Stored records
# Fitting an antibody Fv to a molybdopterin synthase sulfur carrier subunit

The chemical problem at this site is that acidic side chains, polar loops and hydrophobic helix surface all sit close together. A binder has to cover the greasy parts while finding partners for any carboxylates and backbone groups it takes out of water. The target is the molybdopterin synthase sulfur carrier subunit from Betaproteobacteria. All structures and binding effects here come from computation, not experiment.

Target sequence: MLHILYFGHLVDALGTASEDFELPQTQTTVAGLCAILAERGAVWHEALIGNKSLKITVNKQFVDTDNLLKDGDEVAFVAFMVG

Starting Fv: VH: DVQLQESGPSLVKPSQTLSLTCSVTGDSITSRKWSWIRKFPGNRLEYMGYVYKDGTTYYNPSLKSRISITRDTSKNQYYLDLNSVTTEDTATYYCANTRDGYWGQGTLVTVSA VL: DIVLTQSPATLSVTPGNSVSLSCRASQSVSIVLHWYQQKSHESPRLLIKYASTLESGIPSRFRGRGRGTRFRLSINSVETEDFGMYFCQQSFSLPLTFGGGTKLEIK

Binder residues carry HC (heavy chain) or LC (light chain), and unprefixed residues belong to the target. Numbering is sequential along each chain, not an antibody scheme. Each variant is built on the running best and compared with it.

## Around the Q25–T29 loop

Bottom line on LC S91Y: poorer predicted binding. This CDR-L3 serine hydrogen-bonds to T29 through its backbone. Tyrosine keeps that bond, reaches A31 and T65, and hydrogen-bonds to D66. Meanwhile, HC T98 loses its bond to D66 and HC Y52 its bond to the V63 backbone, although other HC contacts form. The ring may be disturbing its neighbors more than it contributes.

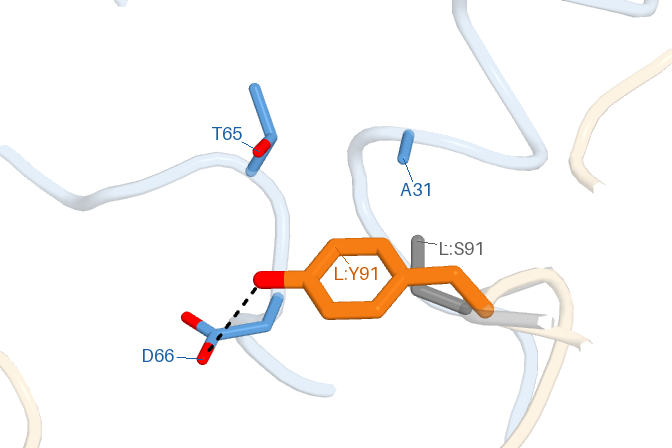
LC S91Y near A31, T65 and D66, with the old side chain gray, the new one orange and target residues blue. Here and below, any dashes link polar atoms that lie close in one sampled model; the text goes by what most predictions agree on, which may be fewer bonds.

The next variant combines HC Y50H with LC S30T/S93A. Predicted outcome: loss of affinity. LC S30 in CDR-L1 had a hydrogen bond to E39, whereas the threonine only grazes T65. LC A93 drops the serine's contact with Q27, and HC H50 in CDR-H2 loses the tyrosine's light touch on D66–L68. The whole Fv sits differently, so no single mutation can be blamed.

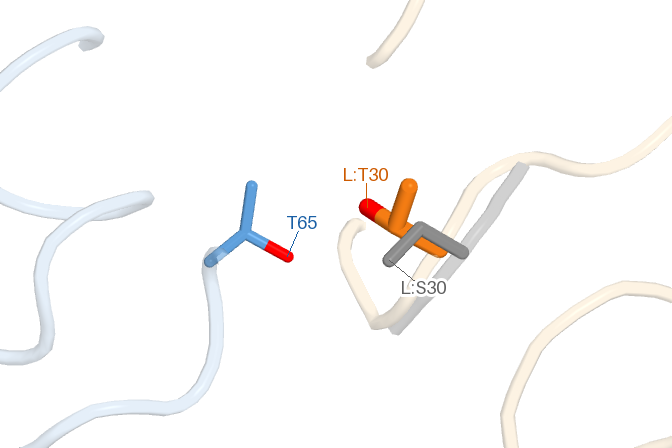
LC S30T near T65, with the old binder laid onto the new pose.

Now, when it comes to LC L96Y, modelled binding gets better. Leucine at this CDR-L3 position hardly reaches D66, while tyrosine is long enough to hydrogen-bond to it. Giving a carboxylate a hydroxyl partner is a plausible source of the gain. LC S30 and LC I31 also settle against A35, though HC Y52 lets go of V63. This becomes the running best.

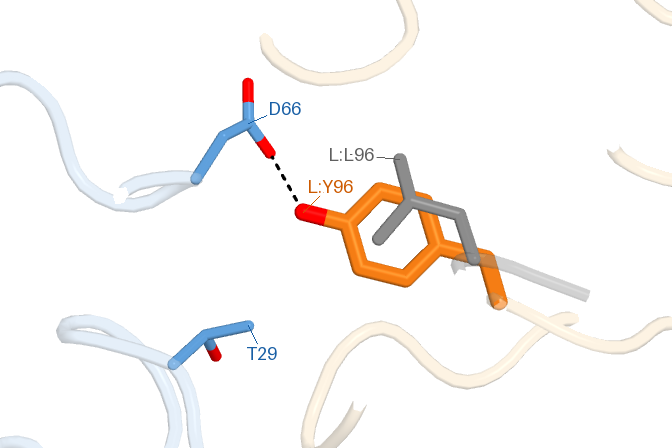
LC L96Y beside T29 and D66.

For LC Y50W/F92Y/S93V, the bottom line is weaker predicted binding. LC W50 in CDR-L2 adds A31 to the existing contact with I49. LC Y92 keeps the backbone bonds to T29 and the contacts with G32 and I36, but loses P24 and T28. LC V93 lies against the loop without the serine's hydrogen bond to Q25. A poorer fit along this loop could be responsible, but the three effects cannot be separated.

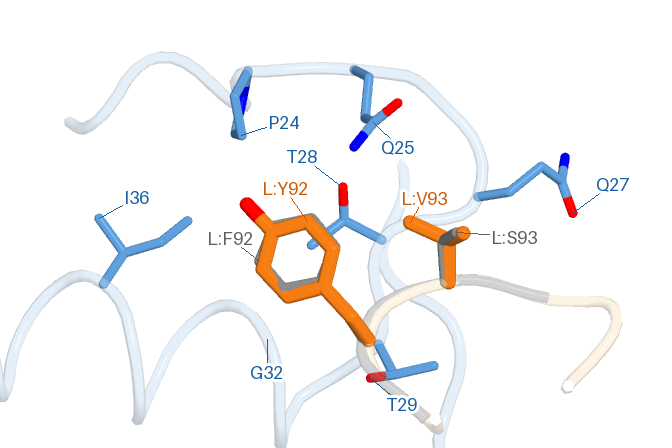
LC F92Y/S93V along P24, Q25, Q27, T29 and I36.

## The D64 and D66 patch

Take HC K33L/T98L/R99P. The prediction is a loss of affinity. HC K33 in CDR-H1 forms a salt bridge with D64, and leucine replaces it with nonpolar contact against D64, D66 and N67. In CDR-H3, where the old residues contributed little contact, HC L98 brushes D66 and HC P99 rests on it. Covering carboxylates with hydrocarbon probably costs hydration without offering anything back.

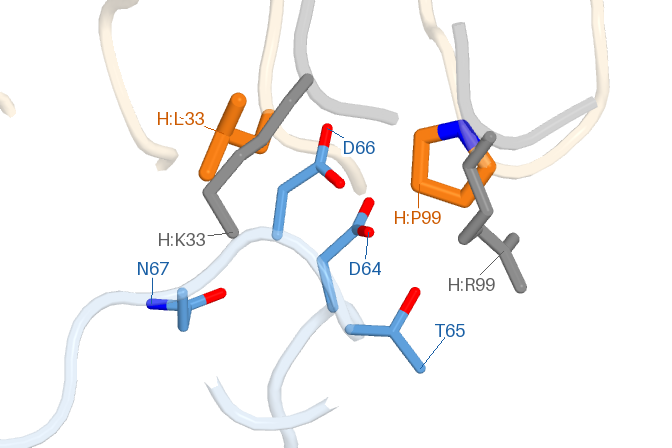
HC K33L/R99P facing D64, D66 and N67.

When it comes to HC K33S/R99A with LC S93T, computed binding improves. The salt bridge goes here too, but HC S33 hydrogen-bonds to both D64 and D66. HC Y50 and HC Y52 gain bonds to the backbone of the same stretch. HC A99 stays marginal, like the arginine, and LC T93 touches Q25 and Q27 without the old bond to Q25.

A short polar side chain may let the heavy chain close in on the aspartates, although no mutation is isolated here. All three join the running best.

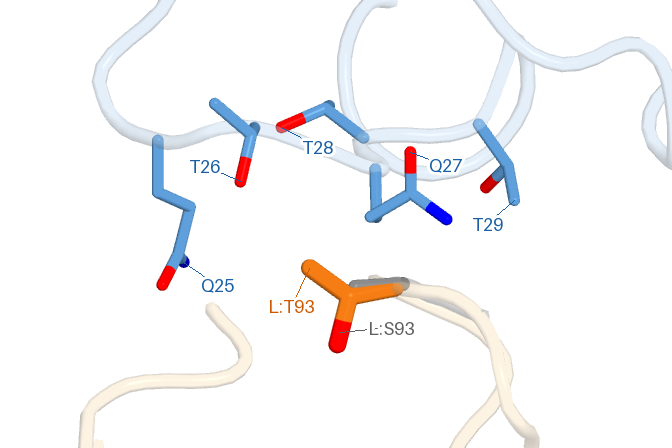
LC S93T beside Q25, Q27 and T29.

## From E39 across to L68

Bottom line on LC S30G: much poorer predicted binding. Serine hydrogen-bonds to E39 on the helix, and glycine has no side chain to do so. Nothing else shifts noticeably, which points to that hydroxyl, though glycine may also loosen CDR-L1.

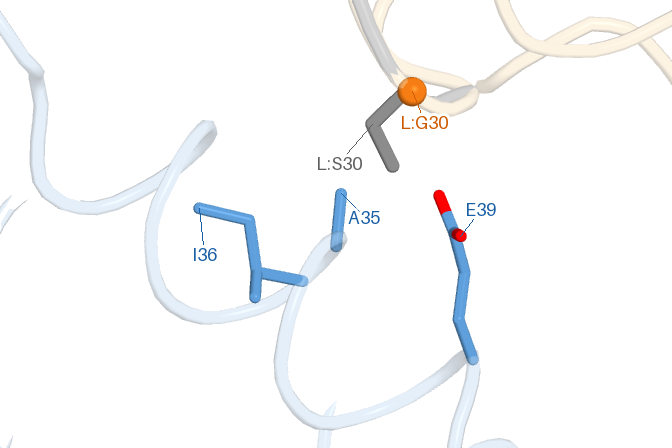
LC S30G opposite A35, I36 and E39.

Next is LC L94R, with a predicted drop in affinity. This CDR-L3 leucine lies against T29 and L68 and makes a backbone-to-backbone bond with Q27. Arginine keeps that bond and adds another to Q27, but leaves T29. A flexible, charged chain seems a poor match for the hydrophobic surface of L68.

■ **Work instruction**:
Output each entry verbatim; none of the pictures should be included.

■ **Task output**:
# Fitting an antibody Fv to a molybdopterin synthase sulfur carrier subunit

The chemical problem at this site is that acidic side chains, polar loops and hydrophobic helix surface all sit close together. A binder has to cover the greasy parts while finding partners for any carboxylates and backbone groups it takes out of water. The target is the molybdopterin synthase sulfur carrier subunit from Betaproteobacteria. All structures and binding effects here come from computation, not experiment.

Target sequence: MLHILYFGHLVDALGTASEDFELPQTQTTVAGLCAILAERGAVWHEALIGNKSLKITVNKQFVDTDNLLKDGDEVAFVAFMVG

Starting Fv: VH: DVQLQESGPSLVKPSQTLSLTCSVTGDSITSRKWSWIRKFPGNRLEYMGYVYKDGTTYYNPSLKSRISITRDTSKNQYYLDLNSVTTEDTATYYCANTRDGYWGQGTLVTVSA VL: DIVLTQSPATLSVTPGNSVSLSCRASQSVSIVLHWYQQKSHESPRLLIKYASTLESGIPSRFRGRGRGTRFRLSINSVETEDFGMYFCQQSFSLPLTFGGGTKLEIK

Binder residues carry HC (heavy chain) or LC (light chain), and unprefixed residues belong to the target. Numbering is sequential along each chain, not an antibody scheme. Each variant is built on the running best and compared with it.

## Around the Q25–T29 loop

Bottom line on LC S91Y: poorer predicted binding. This CDR-L3 serine hydrogen-bonds to T29 through its backbone. Tyrosine keeps that bond, reaches A31 and T65, and hydrogen-bonds to D66. Meanwhile, HC T98 loses its bond to D66 and HC Y52 its bond to the V63 backbone, although other HC contacts form. The ring may be disturbing its neighbors more than it contributes.

LC S91Y near A31, T65 and D66, with the old side chain gray, the new one orange and target residues blue. Here and below, any dashes link polar atoms that lie close in one sampled model; the text goes by what most predictions agree on, which may be fewer bonds.

The next variant combines HC Y50H with LC S30T/S93A. Predicted outcome: loss of affinity. LC S30 in CDR-L1 had a hydrogen bond to E39, whereas the threonine only grazes T65. LC A93 drops the serine's contact with Q27, and HC H50 in CDR-H2 loses the tyrosine's light touch on D66–L68. The whole Fv sits differently, so no single mutation can be blamed.

LC S30T near T65, with the old binder laid onto the new pose.

Now, when it comes to LC L96Y, modelled binding gets better. Leucine at this CDR-L3 position hardly reaches D66, while tyrosine is long enough to hydrogen-bond to it. Giving a carboxylate a hydroxyl partner is a plausible source of the gain. LC S30 and LC I31 also settle against A35, though HC Y52 lets go of V63. This becomes the running best.

LC L96Y beside T29 and D66.

For LC Y50W/F92Y/S93V, the bottom line is weaker predicted binding. LC W50 in CDR-L2 adds A31 to the existing contact with I49. LC Y92 keeps the backbone bonds to T29 and the contacts with G32 and I36, but loses P24 and T28. LC V93 lies against the loop without the serine's hydrogen bond to Q25. A poorer fit along this loop could be responsible, but the three effects cannot be separated.

LC F92Y/S93V along P24, Q25, Q27, T29 and I36.

## The D64 and D66 patch

Take HC K33L/T98L/R99P. The prediction is a loss of affinity. HC K33 in CDR-H1 forms a salt bridge with D64, and leucine replaces it with nonpolar contact against D64, D66 and N67. In CDR-H3, where the old residues contributed little contact, HC L98 brushes D66 and HC P99 rests on it. Covering carboxylates with hydrocarbon probably costs hydration without offering anything back.

HC K33L/R99P facing D64, D66 and N67.

When it comes to HC K33S/R99A with LC S93T, computed binding improves. The salt bridge goes here too, but HC S33 hydrogen-bonds to both D64 and D66. HC Y50 and HC Y52 gain bonds to the backbone of the same stretch. HC A99 stays marginal, like the arginine, and LC T93 touches Q25 and Q27 without the old bond to Q25.

A short polar side chain may let the heavy chain close in on the aspartates, although no mutation is isolated here. All three join the running best.

LC S93T beside Q25, Q27 and T29.

## From E39 across to L68

Bottom line on LC S30G: much poorer predicted binding. Serine hydrogen-bonds to E39 on the helix, and glycine has no side chain to do so. Nothing else shifts noticeably, which points to that hydroxyl, though glycine may also loosen CDR-L1.

LC S30G opposite A35, I36 and E39.

Next is LC L94R, with a predicted drop in affinity. This CDR-L3 leucine lies against T29 and L68 and makes a backbone-to-backbone bond with Q27. Arginine keeps that bond and adds another to Q27, but leaves T29. A flexible, charged chain seems a poor match for the hydrophobic surface of L68.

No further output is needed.